The key difference lies in the integration technique required:
- For sin(2x), the argument of the sine function is linear (2x), making it ideal for a direct u-substitution.
- For sin²x, the entire function is squared. This requires a trigonometric identity to reduce the power and express it in terms of functions we know how to integrate, like cos(2x).
This highlights a crucial concept in integration: simplifying the integrand is often the first and most important step.
4. Why is a constant of integration, 'C', always added to indefinite integrals?
The constant of integration, 'C', represents all possible constant values that could have been part of the original function. Since the process of differentiation eliminates any constant term (the derivative of x² + 5 is the same as x² + 99, which is 2x), the reverse process of integration must account for this lost information. Therefore, ∫2x dx = x² + C represents an entire family of curves, not just a single one.
5. How does the integration of cos²x compare to that of sin²x?
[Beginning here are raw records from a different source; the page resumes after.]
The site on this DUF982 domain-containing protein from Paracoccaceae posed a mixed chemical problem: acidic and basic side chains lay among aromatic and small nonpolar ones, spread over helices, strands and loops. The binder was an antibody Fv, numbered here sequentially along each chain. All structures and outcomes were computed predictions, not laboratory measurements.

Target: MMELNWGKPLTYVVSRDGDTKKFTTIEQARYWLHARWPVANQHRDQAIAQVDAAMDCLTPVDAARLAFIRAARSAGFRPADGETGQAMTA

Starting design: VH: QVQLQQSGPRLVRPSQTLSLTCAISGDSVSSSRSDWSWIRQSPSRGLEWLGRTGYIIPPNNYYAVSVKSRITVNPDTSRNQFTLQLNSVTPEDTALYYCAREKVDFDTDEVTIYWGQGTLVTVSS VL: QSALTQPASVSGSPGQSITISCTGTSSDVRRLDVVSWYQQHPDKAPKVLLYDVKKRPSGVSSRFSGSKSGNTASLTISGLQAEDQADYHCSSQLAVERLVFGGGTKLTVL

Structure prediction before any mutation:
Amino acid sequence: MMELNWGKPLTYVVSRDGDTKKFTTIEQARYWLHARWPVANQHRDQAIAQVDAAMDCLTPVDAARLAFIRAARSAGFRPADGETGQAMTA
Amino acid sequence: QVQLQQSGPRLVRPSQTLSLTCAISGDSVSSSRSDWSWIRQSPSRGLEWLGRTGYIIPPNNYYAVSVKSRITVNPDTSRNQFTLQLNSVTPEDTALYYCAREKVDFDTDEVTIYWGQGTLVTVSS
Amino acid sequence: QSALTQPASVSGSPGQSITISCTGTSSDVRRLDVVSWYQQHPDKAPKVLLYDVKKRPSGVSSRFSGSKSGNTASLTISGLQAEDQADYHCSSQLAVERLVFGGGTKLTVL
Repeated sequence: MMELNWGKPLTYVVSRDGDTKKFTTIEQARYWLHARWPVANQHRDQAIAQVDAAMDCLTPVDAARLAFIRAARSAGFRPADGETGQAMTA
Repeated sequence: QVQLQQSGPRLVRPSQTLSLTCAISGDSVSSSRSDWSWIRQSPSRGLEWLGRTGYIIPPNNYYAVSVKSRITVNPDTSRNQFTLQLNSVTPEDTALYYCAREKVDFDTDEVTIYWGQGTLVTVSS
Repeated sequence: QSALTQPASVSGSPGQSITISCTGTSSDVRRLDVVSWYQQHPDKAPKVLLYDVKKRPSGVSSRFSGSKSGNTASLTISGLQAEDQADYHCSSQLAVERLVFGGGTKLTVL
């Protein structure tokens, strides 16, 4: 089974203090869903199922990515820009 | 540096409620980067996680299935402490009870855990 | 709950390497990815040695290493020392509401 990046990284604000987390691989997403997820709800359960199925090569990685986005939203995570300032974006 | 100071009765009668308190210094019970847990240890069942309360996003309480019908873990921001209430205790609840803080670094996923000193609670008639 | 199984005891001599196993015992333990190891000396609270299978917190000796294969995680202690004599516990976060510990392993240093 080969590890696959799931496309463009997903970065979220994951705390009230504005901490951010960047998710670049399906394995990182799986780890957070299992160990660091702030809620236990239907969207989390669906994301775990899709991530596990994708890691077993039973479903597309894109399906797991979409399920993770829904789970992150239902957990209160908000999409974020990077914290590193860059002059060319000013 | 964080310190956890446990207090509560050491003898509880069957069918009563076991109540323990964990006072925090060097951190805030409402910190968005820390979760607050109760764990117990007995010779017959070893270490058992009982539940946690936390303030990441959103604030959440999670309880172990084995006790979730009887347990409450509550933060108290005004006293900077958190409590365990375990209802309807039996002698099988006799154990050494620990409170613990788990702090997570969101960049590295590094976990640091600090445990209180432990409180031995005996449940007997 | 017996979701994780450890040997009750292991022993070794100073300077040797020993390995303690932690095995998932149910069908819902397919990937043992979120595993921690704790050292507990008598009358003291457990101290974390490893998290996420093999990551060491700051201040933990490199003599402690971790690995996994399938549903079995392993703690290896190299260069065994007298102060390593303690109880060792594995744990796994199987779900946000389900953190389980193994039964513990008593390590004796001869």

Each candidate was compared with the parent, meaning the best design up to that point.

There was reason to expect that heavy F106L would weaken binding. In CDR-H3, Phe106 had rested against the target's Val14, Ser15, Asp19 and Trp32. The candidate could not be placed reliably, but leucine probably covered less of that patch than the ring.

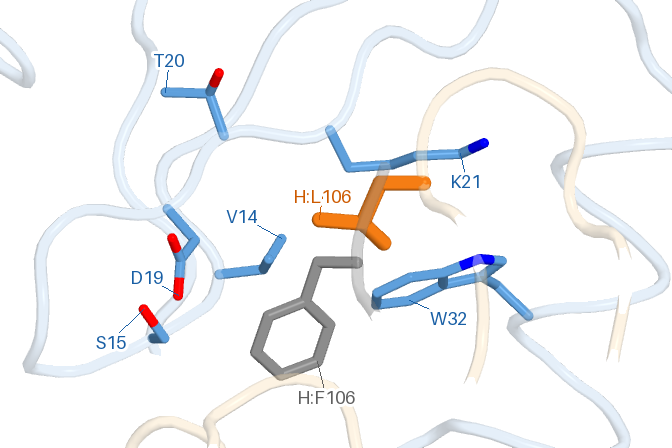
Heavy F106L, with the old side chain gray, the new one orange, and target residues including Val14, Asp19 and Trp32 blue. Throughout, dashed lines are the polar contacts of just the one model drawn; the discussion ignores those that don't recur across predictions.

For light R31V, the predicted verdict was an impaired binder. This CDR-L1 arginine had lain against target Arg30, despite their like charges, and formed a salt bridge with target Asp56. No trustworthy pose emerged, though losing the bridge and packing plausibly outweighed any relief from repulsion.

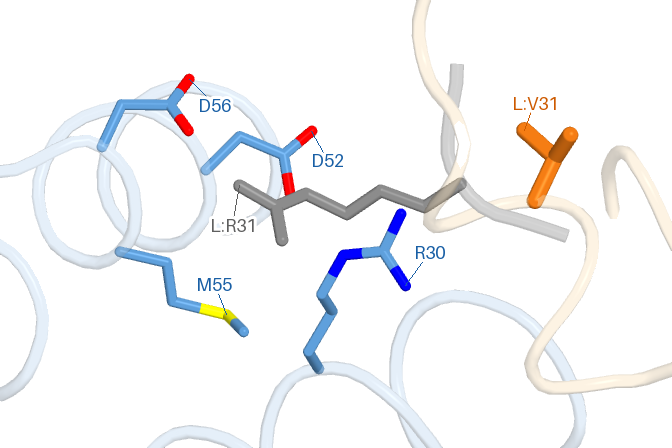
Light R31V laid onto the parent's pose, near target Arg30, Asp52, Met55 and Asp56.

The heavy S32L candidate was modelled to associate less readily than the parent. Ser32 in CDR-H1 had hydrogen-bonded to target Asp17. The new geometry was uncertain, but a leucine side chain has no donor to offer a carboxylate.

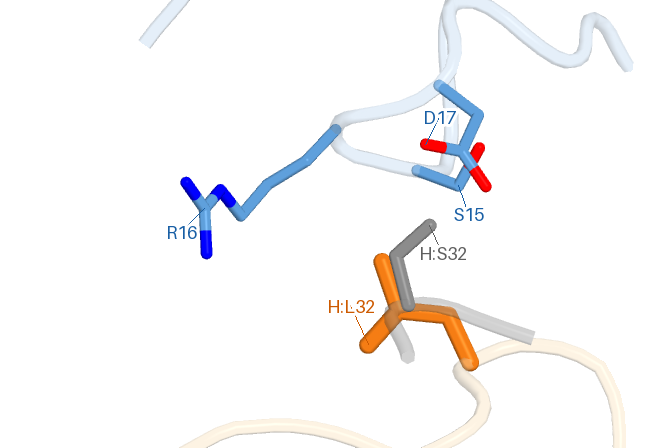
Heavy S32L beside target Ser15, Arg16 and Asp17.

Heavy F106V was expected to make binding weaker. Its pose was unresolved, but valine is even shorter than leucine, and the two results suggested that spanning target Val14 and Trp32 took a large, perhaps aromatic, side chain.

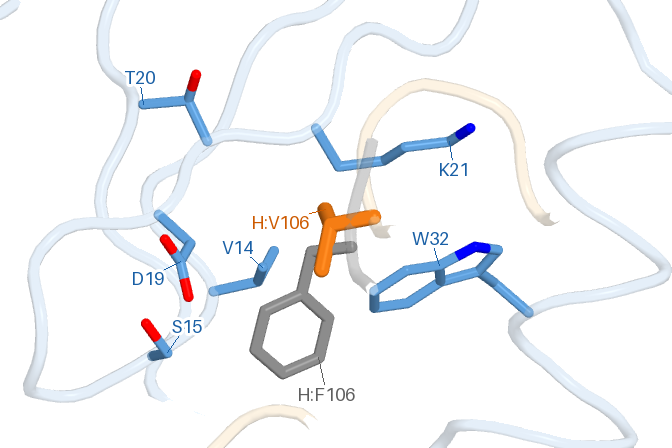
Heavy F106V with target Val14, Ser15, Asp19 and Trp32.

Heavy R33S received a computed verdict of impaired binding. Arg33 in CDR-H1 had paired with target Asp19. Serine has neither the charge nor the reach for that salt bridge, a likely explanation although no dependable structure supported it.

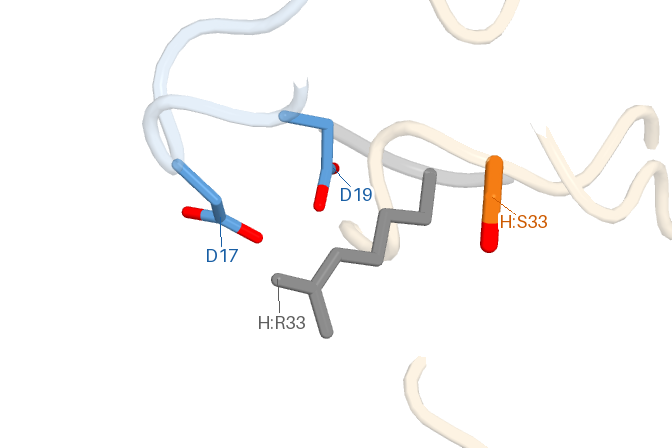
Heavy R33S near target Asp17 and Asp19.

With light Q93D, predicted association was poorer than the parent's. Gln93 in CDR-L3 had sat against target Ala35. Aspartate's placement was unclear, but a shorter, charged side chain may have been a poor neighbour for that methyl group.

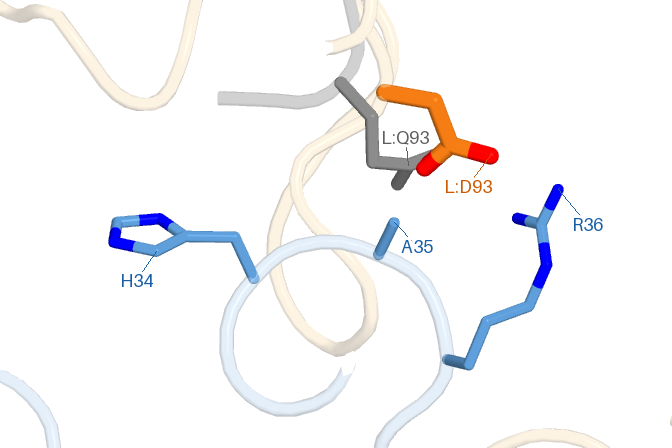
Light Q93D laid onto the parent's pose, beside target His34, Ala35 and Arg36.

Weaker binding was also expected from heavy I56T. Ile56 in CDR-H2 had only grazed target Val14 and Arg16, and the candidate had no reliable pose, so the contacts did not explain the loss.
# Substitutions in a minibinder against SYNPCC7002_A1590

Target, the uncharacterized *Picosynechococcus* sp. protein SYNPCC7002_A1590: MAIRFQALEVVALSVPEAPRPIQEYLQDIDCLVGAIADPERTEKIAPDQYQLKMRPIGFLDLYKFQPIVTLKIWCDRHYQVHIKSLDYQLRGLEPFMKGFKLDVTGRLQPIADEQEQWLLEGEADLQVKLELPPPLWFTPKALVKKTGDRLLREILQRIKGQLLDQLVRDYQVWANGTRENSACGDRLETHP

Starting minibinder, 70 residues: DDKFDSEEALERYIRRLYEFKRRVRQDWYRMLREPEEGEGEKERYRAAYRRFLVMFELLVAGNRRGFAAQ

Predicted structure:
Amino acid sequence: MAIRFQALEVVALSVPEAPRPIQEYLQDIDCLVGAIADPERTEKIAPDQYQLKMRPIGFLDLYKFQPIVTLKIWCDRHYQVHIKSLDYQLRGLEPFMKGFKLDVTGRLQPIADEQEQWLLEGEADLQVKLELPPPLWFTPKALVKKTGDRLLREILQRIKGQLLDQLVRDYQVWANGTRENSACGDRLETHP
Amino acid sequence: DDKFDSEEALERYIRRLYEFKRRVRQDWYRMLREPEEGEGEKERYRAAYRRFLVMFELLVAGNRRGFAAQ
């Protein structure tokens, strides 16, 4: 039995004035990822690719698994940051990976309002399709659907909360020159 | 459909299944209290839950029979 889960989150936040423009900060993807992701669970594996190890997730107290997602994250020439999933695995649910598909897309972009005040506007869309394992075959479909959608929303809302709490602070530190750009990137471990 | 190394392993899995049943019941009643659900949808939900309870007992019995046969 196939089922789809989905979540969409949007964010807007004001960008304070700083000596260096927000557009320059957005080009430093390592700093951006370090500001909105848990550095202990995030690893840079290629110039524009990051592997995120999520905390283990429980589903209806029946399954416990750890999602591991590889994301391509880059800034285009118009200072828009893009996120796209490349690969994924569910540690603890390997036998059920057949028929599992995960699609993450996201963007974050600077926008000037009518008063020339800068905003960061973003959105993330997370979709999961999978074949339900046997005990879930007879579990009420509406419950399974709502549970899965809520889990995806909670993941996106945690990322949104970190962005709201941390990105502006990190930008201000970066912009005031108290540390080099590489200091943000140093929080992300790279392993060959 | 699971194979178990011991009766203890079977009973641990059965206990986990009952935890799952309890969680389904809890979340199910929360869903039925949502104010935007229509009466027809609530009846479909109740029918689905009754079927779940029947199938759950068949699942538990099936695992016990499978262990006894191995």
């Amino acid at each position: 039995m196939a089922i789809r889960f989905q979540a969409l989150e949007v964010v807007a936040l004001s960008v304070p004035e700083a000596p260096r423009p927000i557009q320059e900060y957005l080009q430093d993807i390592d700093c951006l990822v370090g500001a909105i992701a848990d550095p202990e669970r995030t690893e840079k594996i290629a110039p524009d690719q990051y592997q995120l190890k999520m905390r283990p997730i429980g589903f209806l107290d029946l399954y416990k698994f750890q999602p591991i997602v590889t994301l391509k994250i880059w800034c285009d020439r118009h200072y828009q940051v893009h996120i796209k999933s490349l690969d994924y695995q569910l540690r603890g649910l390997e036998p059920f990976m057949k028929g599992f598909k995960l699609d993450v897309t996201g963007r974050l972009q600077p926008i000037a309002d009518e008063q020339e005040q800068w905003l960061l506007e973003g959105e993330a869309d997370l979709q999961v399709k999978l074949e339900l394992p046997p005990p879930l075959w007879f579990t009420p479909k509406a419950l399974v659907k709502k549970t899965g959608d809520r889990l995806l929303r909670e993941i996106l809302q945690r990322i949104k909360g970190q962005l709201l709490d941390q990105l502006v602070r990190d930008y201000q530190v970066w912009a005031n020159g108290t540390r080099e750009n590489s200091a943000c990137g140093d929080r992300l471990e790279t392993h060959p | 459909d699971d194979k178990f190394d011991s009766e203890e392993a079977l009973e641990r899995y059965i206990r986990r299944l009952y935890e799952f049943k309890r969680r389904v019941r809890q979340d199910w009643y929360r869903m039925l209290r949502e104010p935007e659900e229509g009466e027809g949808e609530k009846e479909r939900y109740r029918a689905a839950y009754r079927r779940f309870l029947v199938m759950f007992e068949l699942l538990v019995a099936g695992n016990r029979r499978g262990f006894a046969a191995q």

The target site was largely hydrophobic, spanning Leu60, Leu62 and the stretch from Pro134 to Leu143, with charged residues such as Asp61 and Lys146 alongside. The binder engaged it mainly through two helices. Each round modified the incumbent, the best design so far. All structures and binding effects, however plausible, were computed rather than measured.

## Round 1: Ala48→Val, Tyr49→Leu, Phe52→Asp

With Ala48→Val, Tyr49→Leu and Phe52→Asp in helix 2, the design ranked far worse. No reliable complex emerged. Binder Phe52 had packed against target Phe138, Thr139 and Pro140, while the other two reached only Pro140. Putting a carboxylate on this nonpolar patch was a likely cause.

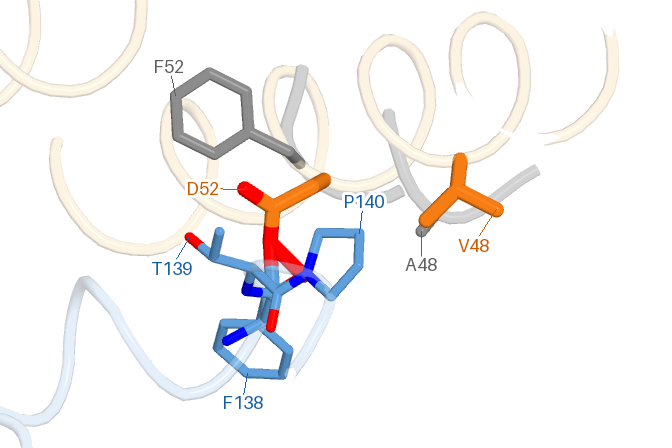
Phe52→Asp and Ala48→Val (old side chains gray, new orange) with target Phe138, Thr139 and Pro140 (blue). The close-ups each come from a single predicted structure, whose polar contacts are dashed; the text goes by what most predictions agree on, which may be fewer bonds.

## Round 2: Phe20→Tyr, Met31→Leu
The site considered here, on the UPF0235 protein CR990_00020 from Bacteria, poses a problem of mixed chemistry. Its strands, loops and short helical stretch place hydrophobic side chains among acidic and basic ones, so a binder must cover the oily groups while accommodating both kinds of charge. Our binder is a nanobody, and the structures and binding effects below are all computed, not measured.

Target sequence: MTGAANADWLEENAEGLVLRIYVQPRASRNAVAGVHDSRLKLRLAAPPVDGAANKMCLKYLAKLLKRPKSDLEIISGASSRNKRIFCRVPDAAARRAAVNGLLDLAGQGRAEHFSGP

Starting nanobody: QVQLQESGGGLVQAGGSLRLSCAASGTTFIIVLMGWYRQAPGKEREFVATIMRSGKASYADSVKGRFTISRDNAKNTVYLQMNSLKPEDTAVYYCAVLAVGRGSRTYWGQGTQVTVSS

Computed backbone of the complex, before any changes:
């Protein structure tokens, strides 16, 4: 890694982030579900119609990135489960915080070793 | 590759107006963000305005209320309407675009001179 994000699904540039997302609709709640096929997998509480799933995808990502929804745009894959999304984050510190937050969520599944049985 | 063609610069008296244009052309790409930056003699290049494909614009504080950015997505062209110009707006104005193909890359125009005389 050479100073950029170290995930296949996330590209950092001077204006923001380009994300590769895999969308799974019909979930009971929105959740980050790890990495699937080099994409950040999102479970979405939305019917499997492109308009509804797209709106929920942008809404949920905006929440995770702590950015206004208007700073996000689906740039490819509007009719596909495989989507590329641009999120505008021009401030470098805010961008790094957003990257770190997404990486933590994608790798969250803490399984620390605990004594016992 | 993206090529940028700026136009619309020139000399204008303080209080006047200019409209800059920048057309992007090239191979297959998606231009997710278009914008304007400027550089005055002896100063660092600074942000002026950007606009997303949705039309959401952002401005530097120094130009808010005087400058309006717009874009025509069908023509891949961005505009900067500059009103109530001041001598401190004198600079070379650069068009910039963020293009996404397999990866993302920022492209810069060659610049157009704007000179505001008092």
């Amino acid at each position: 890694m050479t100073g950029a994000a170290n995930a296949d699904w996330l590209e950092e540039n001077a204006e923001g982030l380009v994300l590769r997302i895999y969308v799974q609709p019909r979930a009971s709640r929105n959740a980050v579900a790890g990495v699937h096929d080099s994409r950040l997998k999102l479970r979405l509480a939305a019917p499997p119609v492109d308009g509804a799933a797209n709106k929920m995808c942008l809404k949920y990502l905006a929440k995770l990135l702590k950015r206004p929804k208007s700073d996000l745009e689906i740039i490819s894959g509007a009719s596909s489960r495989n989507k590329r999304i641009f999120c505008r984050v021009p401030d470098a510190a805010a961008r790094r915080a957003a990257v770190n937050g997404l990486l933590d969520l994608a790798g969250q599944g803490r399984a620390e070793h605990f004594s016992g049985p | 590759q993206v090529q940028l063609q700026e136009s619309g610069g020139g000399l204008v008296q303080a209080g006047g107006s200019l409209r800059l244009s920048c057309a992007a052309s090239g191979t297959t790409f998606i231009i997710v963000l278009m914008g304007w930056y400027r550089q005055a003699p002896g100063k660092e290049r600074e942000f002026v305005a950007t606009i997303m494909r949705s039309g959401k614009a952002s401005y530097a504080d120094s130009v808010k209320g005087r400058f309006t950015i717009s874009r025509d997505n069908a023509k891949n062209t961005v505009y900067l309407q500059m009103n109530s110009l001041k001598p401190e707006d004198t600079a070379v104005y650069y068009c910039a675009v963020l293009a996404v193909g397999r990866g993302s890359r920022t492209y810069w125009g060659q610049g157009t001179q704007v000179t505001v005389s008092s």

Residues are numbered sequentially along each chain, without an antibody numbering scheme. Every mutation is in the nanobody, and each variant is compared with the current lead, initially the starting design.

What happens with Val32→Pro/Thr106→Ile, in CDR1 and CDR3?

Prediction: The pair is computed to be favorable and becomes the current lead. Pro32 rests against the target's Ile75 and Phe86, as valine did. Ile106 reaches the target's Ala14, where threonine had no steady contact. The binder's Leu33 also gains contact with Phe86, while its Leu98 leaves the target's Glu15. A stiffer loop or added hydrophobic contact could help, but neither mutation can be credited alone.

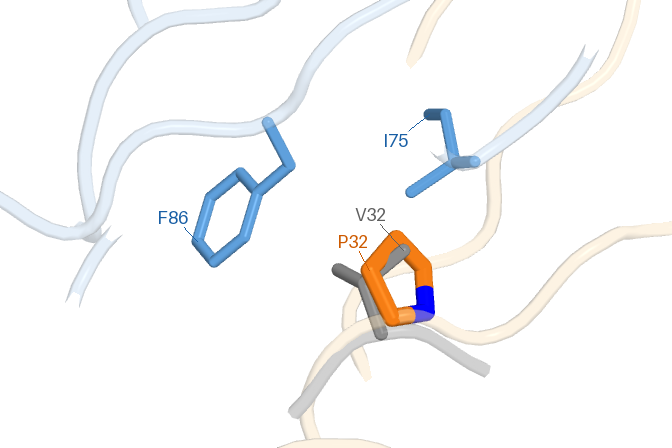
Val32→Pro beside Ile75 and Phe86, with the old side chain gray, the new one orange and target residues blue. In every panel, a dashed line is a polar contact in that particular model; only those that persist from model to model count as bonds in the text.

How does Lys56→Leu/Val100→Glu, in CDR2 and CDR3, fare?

The method for integrating cos²x is nearly identical to that for sin²x, as both rely on a power-reduction identity. For cos²x, you use the identity cos²x = (1 + cos(2x))/2. Notice the only change is the sign from minus to plus. This leads to a final answer of x/2 + sin(2x)/4 + C, differing only in the sign connecting the two terms.
6. How does a definite integral of sin(2x), for example from 0 to π/4, differ from its indefinite integral?
An indefinite integral, ∫sin(2x)dx, provides a general function or a family of functions: -cos(2x)/2 + C. In contrast, a definite integral, such as ∫₀^(π/4) sin(2x)dx, calculates a specific numerical value. This value represents the net area under the function's curve between the specified limits. For this example, the definite integral evaluates to exactly 1/2.
7. Is it efficient to use integration by parts for ∫sin²x dx?
While technically possible, using integration by parts for ∫sin²x dx is not the recommended or efficient method as per the NCERT curriculum. It involves a more complex process that often leads back to the original integral, requiring further algebraic steps. The standard and most direct approach is to use the trigonometric identity sin²x = (1-cos(2x))/2, which simplifies the problem instantly.
8. What are some real-world examples where integration is applied?
Integration is a fundamental concept with wide-ranging applications in science and engineering. For example:
- In Physics, it is used to calculate the total distance travelled from a velocity function or the work done by a variable force.
- In Electrical Engineering, it helps determine the total charge accumulated over time from a current.
- In Medicine, it can be used to model the concentration of a drug in the bloodstream over time.